I had to break it to the fam.  I think everyone was in shell-shock. Luckily we hadn’t told Grandma so she wasn’t let down. My mom’s response was the best. I won’t paraphrase it here since she might not want me to, but suffice it to say it included an expletive and a promise to be selective about where she spends her tourist dollars in the future. Which is a legitimate concern even some Canadians have expressed about requiring visas of Mexicans. She also very kindly contributed toward the lost application fee. My poor Dad was still holding out hope that there was someone he could call in the Canadian government to get Margo his visa. No, Dad, there isn’t, I had to say cynically, and besides, I was too destroyed by the news myself to even deal with the situation for a few weeks.

By that time, the rest of the family either started to gel their own summer plans, and/or wonder what my Plan B was going to be. So I needed to go back to the drawing board. Luckily, the cabin owner accepted my cancellation and returned my $500 deposit; although, the Canadian govt. wasn’t as gracious to return our ~$150. When I started to go through the motions this time around, I felt somehow less motivated, knowing that Margo couldn’t accompany us…then little roadblocks like who was available when and where and whatnot would crop up. But I kept reminding myself that the bottom line is my daughter—she needs to stay connected with her U.S. family.

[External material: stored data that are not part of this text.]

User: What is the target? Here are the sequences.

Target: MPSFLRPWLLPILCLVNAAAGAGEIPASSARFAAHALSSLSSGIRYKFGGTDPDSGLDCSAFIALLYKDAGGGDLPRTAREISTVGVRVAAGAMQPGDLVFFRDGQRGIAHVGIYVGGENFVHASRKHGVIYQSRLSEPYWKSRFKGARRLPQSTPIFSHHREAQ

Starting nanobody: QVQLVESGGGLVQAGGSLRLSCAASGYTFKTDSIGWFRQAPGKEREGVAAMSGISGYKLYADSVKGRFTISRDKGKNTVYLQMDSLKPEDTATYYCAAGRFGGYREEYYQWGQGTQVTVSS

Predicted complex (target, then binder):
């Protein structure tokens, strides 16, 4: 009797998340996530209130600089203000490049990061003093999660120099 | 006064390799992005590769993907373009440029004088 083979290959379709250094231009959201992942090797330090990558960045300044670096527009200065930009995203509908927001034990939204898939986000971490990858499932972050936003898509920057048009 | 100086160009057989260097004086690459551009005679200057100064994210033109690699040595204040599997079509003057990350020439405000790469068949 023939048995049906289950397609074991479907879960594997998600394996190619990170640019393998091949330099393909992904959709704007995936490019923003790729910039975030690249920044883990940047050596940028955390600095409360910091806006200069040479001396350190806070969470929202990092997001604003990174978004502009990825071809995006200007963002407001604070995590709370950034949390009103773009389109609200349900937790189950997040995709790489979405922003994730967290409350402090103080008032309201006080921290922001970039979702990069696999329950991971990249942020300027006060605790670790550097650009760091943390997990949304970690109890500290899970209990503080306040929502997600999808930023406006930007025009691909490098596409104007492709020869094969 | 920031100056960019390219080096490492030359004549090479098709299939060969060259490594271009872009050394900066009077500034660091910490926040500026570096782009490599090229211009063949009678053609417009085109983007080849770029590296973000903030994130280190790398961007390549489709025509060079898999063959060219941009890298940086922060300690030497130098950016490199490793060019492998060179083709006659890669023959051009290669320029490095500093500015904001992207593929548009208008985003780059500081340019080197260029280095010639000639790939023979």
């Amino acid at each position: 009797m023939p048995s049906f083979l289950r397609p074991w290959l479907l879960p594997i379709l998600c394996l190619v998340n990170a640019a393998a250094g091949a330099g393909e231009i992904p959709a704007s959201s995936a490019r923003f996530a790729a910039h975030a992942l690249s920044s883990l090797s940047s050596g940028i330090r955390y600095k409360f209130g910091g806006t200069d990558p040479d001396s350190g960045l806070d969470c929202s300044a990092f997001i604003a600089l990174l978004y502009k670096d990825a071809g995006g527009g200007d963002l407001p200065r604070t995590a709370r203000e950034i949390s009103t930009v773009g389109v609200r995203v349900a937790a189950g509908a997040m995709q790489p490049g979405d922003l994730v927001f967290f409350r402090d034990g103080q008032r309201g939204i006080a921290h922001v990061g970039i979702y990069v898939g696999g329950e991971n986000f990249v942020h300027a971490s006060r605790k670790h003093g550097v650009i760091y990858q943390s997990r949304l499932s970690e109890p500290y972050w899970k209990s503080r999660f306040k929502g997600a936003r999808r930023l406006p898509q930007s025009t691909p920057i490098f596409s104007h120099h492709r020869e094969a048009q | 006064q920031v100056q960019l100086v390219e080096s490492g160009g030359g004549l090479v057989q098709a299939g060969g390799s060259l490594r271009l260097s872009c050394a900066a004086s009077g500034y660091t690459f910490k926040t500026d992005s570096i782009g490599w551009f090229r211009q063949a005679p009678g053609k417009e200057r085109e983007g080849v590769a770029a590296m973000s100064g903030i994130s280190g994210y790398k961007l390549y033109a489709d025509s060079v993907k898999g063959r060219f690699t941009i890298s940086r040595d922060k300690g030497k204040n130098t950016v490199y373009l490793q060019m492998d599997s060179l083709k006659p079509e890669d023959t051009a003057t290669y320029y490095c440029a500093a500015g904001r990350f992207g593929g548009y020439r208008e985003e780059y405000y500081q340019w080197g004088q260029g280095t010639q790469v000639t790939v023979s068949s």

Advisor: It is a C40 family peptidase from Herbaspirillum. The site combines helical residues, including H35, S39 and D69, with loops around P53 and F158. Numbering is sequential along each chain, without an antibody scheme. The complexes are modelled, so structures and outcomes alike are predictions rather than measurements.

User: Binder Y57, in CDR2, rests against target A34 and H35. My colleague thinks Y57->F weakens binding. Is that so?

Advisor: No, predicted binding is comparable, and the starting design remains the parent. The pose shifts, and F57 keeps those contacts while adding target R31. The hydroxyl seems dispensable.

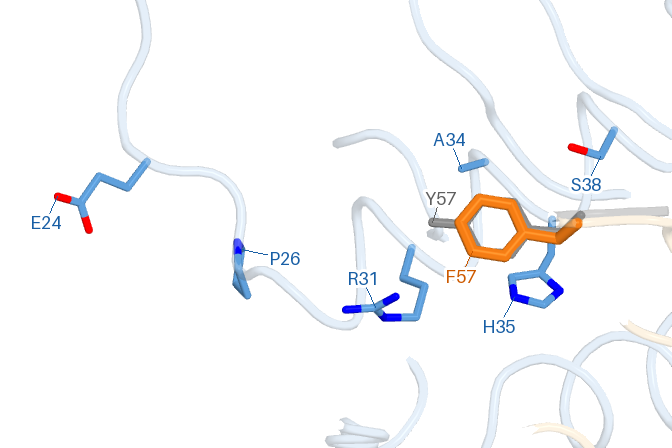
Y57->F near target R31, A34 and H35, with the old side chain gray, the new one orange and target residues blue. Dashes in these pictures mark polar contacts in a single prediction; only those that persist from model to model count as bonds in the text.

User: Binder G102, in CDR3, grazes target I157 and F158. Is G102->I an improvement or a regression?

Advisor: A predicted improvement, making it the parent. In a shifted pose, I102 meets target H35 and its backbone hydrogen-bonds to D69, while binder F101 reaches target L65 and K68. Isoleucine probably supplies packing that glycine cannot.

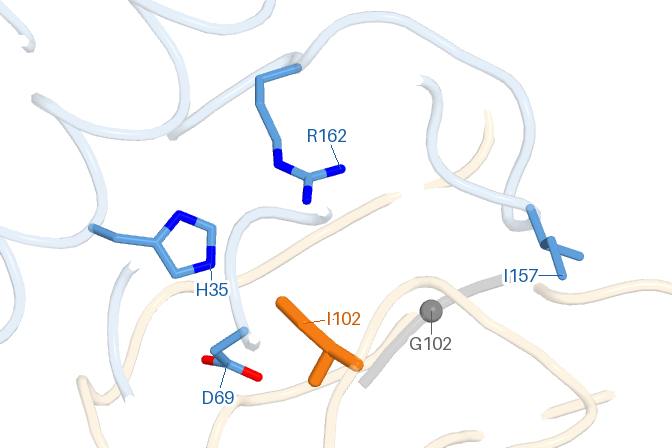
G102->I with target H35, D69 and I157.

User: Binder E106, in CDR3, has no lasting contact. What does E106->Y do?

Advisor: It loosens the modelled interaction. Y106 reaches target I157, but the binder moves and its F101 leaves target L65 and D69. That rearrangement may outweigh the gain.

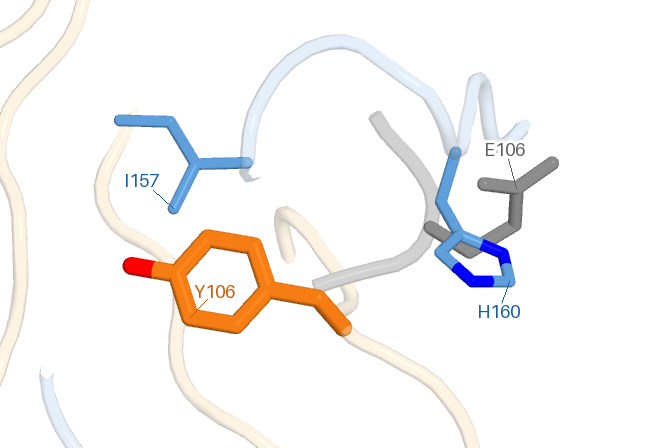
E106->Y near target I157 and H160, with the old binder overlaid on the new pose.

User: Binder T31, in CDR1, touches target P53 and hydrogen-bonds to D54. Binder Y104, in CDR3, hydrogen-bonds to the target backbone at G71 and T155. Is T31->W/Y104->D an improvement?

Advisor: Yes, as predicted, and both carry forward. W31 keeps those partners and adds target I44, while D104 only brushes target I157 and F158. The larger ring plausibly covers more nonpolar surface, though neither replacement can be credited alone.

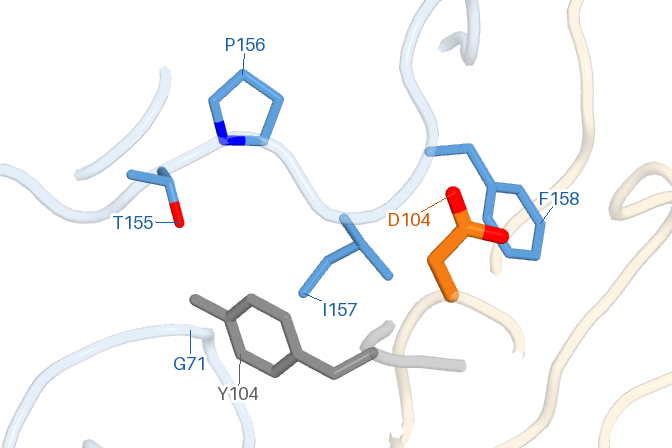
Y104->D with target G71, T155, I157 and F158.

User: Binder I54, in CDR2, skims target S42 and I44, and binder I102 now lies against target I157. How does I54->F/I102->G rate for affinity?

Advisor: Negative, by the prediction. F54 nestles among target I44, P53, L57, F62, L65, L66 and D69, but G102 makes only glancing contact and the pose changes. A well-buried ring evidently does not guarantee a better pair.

It looks like something is going to work out in terms of getting me and my daughter some northern exposure this summer—a lot of us are thinking out of the box in order to make something happen.  But whether or not the whole family will be together in the same place at the same time is yet to be determined. Worse, barring a medical or political miracle (almost 90, my grandma hasn’t air traveled since 2004, and has physical conditions which wouldn’t go over well at our home’s high elevation of 7,000′), my grandmother may never see her grandson-in-law again—and in essence, that makes this chica’s vision of a full family reunion Mission Truly Impossible.